The interstellar grains were found to be partly crystalline with a small carbon content. These findings deviate from the predictions of astronomical observations and modelling.
More than 30,000 international volunteers joined the search for interstellar dust impacts in a citizen science project known as Stardust@home.
Over one million field of view microscopy images were analysed in the course of the project, to zero in on the final 15 tracks of potential interstellar dust grains.
"The localization of the microscopic particulate material trapped within the glassy foam was such an extremely time consuming task that the whole world was asked to help", explained Professor Laszlo Vincze from Ghent University, Belgium.
The enthusiasm for the project is not surprising: Stardust was the first sample return mission to bring back solid samples from beyond the Moon, specifically cometary and interstellar grains.
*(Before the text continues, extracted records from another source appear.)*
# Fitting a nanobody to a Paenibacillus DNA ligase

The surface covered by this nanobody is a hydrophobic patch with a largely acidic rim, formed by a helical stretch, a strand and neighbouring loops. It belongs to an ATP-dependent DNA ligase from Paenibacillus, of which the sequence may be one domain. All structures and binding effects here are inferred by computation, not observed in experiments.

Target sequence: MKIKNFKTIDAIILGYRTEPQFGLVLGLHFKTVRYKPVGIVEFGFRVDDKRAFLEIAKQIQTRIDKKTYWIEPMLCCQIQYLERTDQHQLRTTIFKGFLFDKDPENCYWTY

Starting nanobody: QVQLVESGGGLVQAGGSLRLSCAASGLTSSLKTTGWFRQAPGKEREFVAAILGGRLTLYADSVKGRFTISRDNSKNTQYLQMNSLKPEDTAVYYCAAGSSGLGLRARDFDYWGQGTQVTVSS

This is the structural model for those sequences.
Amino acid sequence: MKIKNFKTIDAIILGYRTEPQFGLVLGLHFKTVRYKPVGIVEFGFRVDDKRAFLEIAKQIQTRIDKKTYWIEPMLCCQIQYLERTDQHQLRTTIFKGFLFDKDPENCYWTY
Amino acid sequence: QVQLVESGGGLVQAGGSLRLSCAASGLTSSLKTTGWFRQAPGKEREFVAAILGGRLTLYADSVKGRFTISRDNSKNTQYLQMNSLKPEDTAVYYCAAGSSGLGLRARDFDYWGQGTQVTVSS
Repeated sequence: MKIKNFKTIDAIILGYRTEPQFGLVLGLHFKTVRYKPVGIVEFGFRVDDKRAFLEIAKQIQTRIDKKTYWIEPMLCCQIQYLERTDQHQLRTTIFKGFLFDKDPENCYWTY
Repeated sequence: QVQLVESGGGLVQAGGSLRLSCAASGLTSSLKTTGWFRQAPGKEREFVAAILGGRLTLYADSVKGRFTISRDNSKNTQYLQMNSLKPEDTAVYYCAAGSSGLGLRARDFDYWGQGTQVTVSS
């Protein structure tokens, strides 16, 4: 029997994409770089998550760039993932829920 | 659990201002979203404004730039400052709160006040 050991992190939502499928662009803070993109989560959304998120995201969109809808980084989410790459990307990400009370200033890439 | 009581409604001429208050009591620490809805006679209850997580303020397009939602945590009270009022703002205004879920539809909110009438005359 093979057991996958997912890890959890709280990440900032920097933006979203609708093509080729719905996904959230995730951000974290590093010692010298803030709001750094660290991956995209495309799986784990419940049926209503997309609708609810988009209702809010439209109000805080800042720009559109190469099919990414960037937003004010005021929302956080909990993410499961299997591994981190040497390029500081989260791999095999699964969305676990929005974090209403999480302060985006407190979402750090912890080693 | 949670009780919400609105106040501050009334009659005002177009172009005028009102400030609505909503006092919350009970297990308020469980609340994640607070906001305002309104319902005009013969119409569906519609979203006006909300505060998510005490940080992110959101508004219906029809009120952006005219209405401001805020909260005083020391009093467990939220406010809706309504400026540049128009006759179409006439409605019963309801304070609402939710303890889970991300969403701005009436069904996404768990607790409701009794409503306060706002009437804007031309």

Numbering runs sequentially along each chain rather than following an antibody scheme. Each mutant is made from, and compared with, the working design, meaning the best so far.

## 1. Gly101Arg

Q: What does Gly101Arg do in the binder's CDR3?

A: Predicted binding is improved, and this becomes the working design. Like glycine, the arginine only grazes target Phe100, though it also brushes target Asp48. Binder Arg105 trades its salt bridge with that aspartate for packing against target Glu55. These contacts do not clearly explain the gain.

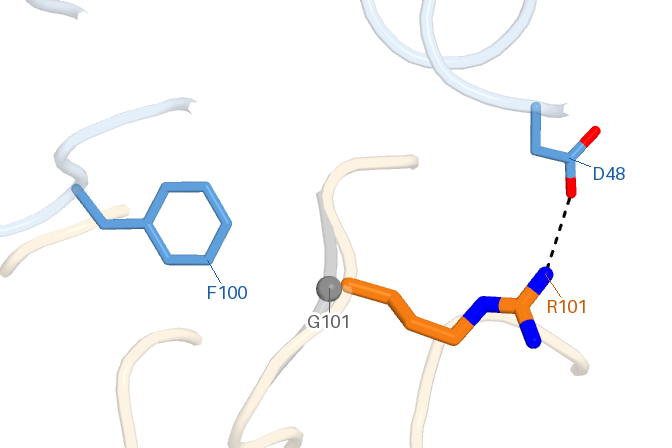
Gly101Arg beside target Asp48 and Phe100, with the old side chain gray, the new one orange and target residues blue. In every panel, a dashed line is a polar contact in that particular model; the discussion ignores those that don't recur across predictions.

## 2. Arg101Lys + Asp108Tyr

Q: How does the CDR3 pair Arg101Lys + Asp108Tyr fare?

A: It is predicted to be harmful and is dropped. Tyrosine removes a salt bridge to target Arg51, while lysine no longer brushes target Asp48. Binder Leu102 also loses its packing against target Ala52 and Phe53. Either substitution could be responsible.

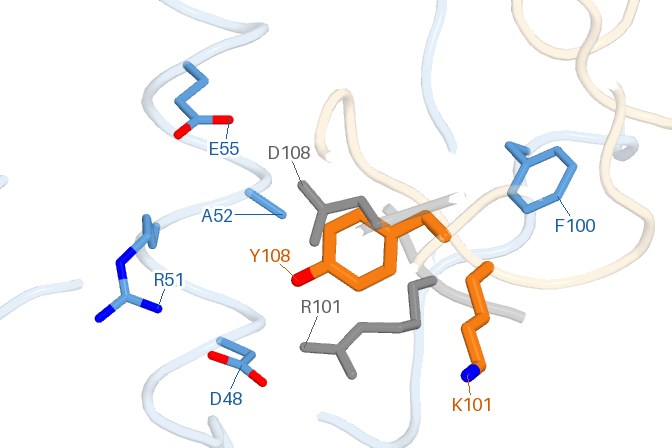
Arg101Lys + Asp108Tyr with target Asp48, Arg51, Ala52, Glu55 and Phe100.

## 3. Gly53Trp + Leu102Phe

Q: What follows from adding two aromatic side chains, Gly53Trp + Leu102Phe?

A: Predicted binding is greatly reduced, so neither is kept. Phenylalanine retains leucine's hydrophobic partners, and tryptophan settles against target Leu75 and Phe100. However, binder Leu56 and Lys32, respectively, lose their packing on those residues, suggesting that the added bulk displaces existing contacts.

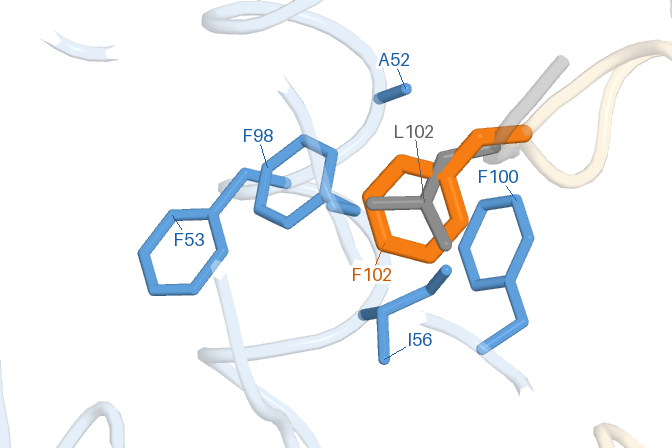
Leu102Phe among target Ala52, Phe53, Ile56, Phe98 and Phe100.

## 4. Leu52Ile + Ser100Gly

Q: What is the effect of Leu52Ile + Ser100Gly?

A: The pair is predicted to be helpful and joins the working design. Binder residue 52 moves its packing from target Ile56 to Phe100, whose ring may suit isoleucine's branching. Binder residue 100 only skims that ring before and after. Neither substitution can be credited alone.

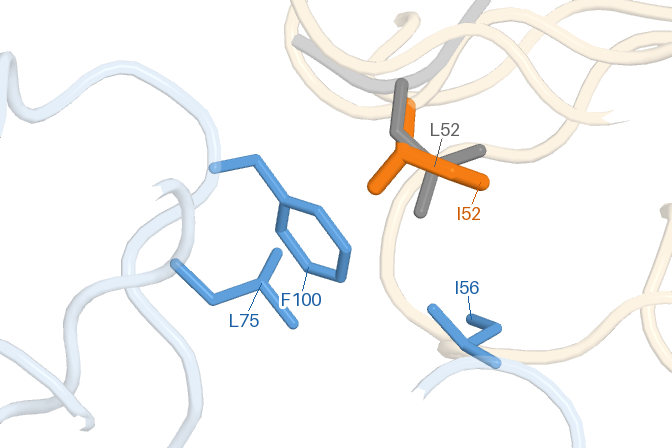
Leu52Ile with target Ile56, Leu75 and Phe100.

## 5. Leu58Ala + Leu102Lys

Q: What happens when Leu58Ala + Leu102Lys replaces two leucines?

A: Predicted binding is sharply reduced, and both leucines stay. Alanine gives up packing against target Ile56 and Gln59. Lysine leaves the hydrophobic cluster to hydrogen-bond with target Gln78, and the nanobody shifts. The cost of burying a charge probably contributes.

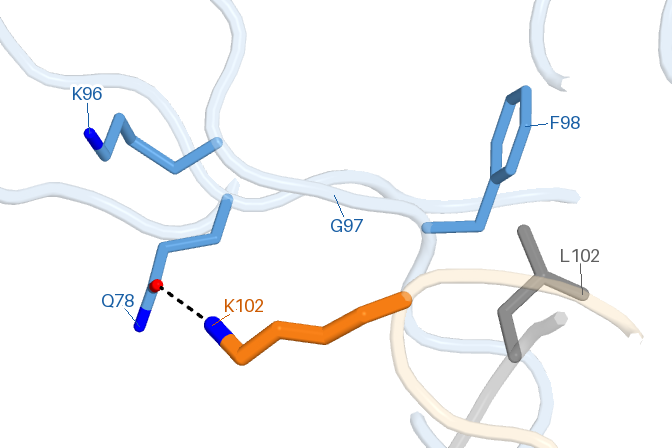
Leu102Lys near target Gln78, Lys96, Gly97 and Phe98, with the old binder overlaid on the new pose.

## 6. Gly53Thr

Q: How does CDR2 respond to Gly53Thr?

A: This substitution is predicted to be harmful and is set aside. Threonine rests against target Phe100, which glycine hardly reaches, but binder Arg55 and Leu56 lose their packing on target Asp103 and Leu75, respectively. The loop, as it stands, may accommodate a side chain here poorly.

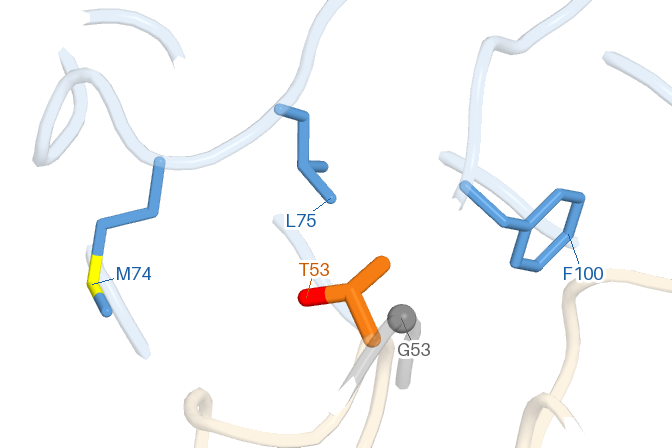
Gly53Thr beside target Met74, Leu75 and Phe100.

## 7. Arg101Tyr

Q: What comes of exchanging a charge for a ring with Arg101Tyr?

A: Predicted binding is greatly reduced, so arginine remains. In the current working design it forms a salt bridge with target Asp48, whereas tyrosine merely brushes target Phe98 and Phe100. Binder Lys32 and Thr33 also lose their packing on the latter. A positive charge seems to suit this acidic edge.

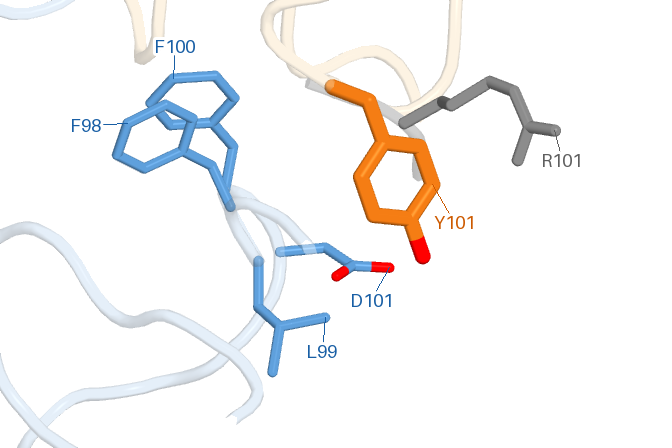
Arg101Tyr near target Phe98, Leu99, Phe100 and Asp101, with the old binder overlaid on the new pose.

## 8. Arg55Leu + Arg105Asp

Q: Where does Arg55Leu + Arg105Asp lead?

Of the thousands of particles collected and recorded in total, only seven dust particle impacts have been identified as having probable interstellar origin. More than 50 spacecraft debris particles or interplanetary particles were also identified.
Several impact tracks from the sampling tray of the Stardust mission were studied at the ESRF's ID13 and ID22-NI nano-focussing beamlines, using synchrotron X-ray fluorescence and diffraction techniques. These investigations were carried out at ID13 by Professor Frank Brenker from the Goethe University Frankfurt, Germany, (and Laszlo Vincze from the Ghent University, Belgium) and at ID22-NI by Professor Alexandre Simionovici from the J. Fourier University, Grenoble. ESRF staff and scientists involved in this research were Manfred Burghammer at ID13, Peter Cloetens, Juan-Angel Sans Tresseras at ID22-NI beamline (now ID16A) as well as Vicente A. Solé from the BLISS group. Members of the two team include Dr. Laurence Lemelle from ENS Lyon, France, Dr. Andrew Westphal from SSL, Univ. of California Berkeley, Dr. T. Schoonjans from Univ. of Sassari, Italy, Drs. G. Silversmit, B. Vekemans from Ghent Univ, Belgium.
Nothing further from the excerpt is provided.